Start of INPUT FOR THIS TASK
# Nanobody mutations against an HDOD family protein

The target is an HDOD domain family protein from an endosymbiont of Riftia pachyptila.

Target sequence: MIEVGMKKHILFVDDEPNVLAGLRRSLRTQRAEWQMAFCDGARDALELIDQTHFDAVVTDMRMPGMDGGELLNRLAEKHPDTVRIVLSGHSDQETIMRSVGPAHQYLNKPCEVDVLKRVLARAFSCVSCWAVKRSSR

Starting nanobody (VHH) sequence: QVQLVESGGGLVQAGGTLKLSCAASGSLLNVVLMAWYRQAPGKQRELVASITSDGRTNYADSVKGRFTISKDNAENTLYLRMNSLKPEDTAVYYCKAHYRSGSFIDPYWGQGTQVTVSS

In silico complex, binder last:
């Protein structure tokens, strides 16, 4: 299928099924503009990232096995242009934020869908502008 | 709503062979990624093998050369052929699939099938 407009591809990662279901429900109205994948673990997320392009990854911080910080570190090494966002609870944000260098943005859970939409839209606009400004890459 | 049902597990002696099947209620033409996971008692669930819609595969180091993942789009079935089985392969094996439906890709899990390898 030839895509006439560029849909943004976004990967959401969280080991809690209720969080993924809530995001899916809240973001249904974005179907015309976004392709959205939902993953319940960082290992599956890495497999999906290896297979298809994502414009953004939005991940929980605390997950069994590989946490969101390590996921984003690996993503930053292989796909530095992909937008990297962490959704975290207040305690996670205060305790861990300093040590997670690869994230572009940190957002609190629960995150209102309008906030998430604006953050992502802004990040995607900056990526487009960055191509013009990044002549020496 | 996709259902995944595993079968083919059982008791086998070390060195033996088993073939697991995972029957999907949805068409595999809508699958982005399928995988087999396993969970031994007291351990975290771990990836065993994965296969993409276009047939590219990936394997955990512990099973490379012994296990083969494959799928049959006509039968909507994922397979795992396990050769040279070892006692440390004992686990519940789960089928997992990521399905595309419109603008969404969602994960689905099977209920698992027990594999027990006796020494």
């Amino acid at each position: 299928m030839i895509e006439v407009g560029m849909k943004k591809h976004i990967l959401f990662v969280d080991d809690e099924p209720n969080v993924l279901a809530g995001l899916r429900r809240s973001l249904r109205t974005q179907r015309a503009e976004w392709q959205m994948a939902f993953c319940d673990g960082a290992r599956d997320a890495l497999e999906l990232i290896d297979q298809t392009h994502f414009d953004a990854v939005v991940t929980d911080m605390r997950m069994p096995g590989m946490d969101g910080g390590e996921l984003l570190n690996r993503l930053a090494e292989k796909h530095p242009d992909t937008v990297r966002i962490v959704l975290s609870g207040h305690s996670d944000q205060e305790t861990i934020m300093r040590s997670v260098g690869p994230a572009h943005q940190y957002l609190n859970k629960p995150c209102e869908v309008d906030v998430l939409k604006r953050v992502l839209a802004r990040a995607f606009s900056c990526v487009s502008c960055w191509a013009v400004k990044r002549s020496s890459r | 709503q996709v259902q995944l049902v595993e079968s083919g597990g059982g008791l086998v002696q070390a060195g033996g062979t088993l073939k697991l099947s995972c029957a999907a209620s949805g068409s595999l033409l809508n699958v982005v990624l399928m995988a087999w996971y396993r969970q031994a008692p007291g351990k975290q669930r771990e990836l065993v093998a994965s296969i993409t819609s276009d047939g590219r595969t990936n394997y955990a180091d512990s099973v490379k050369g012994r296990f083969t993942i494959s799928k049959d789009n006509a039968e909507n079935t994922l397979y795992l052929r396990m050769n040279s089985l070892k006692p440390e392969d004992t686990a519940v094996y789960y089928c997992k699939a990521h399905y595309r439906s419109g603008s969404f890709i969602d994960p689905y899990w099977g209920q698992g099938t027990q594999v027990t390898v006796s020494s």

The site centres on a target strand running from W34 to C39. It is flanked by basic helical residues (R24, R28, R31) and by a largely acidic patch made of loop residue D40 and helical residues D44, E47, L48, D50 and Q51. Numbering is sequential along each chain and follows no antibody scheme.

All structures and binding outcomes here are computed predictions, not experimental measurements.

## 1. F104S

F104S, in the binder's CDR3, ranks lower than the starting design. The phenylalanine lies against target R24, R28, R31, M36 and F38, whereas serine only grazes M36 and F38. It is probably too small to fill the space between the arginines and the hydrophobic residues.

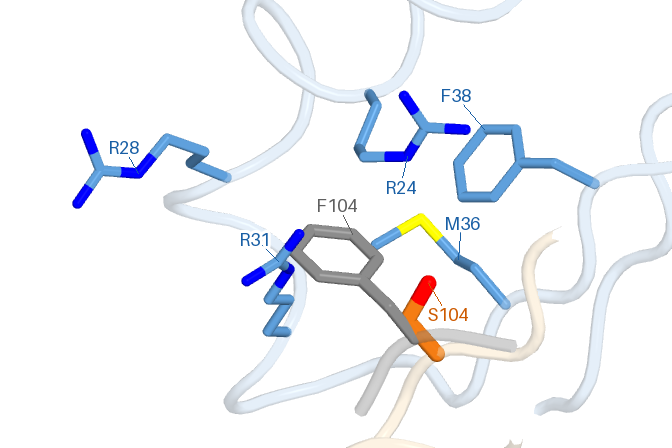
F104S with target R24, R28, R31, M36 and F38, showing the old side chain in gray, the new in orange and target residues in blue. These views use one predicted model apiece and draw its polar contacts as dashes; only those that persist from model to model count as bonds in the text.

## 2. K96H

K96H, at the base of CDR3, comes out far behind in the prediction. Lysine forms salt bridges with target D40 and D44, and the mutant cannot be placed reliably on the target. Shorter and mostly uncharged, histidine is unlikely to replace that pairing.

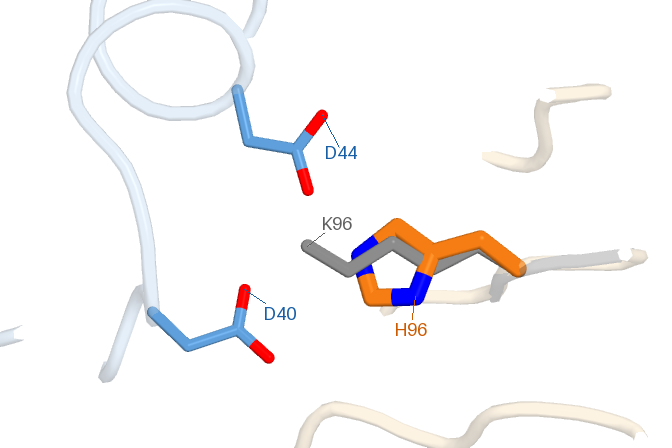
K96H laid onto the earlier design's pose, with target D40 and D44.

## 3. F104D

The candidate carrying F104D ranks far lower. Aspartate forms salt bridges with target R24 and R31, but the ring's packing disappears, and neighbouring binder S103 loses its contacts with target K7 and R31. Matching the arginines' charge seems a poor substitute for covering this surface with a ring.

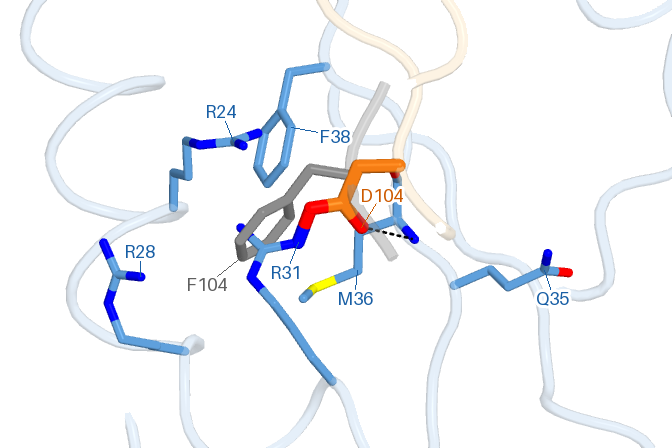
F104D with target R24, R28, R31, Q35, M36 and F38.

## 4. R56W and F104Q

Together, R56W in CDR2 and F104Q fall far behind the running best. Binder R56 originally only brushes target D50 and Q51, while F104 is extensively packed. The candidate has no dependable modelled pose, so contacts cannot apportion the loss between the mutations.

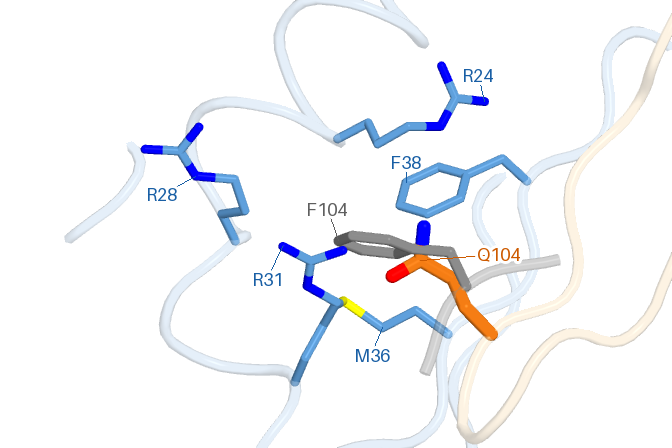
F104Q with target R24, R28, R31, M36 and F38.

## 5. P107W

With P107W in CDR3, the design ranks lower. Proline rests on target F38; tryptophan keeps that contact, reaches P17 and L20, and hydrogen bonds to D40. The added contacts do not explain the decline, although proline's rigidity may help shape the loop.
End of INPUT FOR THIS TASK
» **PROBLEM DETAILS**:
Pictures excluded, transcribe the listing above exactly from the line with "## 3. F104D" through the line with "F104D with target", and no further.

» **EXERCISE ANSWER**:
## 3. F104D

The candidate carrying F104D ranks far lower. Aspartate forms salt bridges with target R24 and R31, but the ring's packing disappears, and neighbouring binder S103 loses its contacts with target K7 and R31. Matching the arginines' charge seems a poor substitute for covering this surface with a ring.

F104D with target R24, R28, R31, Q35, M36 and F38.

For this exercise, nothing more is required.